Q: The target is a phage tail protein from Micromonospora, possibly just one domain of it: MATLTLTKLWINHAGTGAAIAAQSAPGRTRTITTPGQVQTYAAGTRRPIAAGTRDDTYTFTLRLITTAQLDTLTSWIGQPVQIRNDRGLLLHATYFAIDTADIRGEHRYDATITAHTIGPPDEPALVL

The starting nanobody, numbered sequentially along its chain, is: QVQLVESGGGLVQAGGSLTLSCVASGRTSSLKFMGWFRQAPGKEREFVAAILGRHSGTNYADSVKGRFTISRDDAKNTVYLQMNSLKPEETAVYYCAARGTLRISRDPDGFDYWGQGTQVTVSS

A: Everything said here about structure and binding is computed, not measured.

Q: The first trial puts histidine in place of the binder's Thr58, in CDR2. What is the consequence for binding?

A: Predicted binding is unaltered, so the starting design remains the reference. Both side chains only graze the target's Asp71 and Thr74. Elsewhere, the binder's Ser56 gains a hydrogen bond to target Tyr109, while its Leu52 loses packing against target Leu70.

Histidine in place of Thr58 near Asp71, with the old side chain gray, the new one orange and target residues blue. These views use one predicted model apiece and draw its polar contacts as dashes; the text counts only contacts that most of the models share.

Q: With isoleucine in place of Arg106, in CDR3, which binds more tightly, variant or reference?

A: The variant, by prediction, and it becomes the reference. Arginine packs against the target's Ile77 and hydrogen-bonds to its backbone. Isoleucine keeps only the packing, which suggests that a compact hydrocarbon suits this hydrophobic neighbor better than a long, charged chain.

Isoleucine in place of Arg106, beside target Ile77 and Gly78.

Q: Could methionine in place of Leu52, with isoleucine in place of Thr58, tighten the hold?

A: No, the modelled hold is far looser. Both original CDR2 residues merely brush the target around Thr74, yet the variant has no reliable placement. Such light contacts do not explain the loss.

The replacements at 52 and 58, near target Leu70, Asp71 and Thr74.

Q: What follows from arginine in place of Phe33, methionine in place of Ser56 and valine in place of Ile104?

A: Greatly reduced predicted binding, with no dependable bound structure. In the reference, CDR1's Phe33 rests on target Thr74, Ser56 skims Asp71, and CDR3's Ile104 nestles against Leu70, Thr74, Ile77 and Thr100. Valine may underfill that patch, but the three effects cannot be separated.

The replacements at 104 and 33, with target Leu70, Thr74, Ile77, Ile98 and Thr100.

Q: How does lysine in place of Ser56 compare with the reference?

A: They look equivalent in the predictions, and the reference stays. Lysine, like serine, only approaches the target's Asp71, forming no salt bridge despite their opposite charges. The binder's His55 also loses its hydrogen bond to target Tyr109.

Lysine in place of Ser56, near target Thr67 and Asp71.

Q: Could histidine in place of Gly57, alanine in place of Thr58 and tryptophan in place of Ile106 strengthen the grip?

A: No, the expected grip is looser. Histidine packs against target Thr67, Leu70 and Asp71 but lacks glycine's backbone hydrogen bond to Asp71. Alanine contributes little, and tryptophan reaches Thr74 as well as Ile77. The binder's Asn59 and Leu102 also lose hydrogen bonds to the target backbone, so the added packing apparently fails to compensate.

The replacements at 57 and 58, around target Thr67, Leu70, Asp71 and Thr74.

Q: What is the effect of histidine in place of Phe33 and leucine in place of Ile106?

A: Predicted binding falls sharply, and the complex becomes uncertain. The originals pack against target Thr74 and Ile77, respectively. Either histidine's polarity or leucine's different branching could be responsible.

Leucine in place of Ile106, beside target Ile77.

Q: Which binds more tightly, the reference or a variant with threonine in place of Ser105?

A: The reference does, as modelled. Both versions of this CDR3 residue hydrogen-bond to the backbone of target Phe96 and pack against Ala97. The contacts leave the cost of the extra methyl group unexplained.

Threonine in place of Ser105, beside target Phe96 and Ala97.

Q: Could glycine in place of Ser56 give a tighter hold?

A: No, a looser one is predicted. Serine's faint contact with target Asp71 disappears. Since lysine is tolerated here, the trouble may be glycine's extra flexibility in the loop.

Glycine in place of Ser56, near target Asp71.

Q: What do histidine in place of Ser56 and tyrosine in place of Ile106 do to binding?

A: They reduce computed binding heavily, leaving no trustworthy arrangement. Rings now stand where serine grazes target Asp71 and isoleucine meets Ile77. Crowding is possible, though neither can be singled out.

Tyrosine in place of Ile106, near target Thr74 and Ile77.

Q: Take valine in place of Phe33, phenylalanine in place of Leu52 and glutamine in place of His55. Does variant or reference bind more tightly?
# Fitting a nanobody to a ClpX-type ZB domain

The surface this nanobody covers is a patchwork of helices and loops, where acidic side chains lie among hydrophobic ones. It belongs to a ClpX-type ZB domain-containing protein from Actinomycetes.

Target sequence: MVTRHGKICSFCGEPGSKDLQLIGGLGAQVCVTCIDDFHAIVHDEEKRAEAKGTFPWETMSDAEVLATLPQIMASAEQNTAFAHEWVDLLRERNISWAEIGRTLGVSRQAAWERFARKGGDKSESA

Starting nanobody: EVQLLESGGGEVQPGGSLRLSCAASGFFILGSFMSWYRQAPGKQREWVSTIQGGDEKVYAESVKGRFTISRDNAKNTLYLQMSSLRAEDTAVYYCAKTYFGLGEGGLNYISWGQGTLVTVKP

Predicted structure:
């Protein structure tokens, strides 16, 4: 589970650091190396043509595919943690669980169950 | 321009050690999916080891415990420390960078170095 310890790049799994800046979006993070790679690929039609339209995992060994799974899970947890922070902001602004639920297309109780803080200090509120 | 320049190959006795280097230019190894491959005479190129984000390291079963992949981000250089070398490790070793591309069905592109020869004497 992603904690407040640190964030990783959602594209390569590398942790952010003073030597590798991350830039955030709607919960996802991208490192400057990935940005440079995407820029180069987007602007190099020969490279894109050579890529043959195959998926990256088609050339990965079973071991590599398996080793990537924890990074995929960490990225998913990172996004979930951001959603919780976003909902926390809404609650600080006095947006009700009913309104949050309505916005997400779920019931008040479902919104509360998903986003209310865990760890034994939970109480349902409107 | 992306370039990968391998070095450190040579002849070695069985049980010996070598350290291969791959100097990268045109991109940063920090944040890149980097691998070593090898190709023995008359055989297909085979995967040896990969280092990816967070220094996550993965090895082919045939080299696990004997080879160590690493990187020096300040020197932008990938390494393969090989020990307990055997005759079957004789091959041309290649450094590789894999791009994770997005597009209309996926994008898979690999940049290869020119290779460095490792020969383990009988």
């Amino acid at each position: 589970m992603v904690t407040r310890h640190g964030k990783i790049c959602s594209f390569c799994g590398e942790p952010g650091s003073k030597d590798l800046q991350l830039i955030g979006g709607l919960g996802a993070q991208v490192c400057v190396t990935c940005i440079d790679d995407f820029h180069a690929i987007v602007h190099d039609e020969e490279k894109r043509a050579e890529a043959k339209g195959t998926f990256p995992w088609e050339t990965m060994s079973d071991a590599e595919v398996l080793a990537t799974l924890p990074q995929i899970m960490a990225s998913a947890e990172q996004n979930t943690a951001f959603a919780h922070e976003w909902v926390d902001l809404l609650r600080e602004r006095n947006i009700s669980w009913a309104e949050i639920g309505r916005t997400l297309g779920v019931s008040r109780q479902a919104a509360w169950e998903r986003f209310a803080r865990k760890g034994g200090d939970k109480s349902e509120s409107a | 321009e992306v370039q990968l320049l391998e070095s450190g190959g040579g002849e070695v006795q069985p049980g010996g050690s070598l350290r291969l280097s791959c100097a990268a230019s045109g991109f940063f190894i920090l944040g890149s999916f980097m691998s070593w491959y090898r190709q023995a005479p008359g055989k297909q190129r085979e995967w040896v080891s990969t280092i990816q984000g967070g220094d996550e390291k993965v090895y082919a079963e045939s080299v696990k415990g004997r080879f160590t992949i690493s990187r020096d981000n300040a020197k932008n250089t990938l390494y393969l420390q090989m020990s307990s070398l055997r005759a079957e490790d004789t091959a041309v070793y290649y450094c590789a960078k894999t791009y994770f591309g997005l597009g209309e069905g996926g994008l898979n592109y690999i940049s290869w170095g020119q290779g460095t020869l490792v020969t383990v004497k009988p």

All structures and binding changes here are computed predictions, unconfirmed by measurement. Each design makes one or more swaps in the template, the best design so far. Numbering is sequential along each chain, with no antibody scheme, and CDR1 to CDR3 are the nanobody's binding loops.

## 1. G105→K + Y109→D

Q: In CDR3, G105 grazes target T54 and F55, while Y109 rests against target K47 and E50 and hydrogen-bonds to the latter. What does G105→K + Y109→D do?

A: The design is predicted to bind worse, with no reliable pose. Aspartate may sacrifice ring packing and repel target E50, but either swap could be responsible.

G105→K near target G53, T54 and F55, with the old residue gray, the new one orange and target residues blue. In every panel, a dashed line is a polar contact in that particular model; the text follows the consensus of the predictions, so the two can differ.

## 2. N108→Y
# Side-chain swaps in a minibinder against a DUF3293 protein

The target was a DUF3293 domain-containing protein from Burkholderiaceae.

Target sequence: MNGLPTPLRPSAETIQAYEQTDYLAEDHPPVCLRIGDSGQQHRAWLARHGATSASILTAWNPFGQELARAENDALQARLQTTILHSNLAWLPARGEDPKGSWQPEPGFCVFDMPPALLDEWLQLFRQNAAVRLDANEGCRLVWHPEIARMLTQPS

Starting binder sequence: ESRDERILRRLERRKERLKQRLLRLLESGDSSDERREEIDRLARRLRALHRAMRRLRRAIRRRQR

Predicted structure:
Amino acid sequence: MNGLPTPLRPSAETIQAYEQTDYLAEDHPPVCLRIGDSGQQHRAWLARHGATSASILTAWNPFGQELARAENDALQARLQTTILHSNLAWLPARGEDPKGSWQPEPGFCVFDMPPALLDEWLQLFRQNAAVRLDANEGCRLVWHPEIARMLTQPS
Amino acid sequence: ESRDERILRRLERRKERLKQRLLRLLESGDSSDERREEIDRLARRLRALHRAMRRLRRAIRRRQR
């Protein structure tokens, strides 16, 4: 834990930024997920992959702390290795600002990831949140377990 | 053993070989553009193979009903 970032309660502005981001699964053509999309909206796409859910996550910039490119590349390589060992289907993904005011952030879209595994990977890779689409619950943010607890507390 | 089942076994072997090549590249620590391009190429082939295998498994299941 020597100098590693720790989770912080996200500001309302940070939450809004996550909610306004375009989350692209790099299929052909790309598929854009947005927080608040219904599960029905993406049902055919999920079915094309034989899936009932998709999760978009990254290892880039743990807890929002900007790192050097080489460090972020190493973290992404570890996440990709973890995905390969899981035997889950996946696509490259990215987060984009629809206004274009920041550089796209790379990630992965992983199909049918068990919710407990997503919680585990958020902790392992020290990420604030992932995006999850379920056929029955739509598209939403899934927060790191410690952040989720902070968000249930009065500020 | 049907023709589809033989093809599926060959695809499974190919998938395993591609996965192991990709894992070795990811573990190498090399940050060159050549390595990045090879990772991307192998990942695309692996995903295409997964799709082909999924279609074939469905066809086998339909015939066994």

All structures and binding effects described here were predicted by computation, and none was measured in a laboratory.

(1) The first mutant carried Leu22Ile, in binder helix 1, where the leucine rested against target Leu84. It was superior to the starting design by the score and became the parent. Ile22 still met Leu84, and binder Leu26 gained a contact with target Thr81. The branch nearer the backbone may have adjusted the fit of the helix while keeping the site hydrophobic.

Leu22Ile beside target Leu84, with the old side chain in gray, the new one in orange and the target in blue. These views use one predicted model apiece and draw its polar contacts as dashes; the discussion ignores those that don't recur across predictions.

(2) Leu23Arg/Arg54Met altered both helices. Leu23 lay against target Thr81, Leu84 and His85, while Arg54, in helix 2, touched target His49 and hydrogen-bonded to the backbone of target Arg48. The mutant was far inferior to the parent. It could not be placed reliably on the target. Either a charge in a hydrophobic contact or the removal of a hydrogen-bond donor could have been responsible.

### Activity:
Would you print, exactly as written, every line above from the one holding "Q: With isoleucine" through the one holding "The replacements at 104", with both included and no other lines?

### Result for this task:
Q: With isoleucine in place of Arg106, in CDR3, which binds more tightly, variant or reference?

A: The variant, by prediction, and it becomes the reference. Arginine packs against the target's Ile77 and hydrogen-bonds to its backbone. Isoleucine keeps only the packing, which suggests that a compact hydrocarbon suits this hydrophobic neighbor better than a long, charged chain.

Isoleucine in place of Arg106, beside target Ile77 and Gly78.

Q: Could methionine in place of Leu52, with isoleucine in place of Thr58, tighten the hold?

A: No, the modelled hold is far looser. Both original CDR2 residues merely brush the target around Thr74, yet the variant has no reliable placement. Such light contacts do not explain the loss.

The replacements at 52 and 58, near target Leu70, Asp71 and Thr74.

Q: What follows from arginine in place of Phe33, methionine in place of Ser56 and valine in place of Ile104?

A: Greatly reduced predicted binding, with no dependable bound structure. In the reference, CDR1's Phe33 rests on target Thr74, Ser56 skims Asp71, and CDR3's Ile104 nestles against Leu70, Thr74, Ile77 and Thr100. Valine may underfill that patch, but the three effects cannot be separated.

The replacements at 104 and 33, with target Leu70, Thr74, Ile77, Ile98 and Thr100.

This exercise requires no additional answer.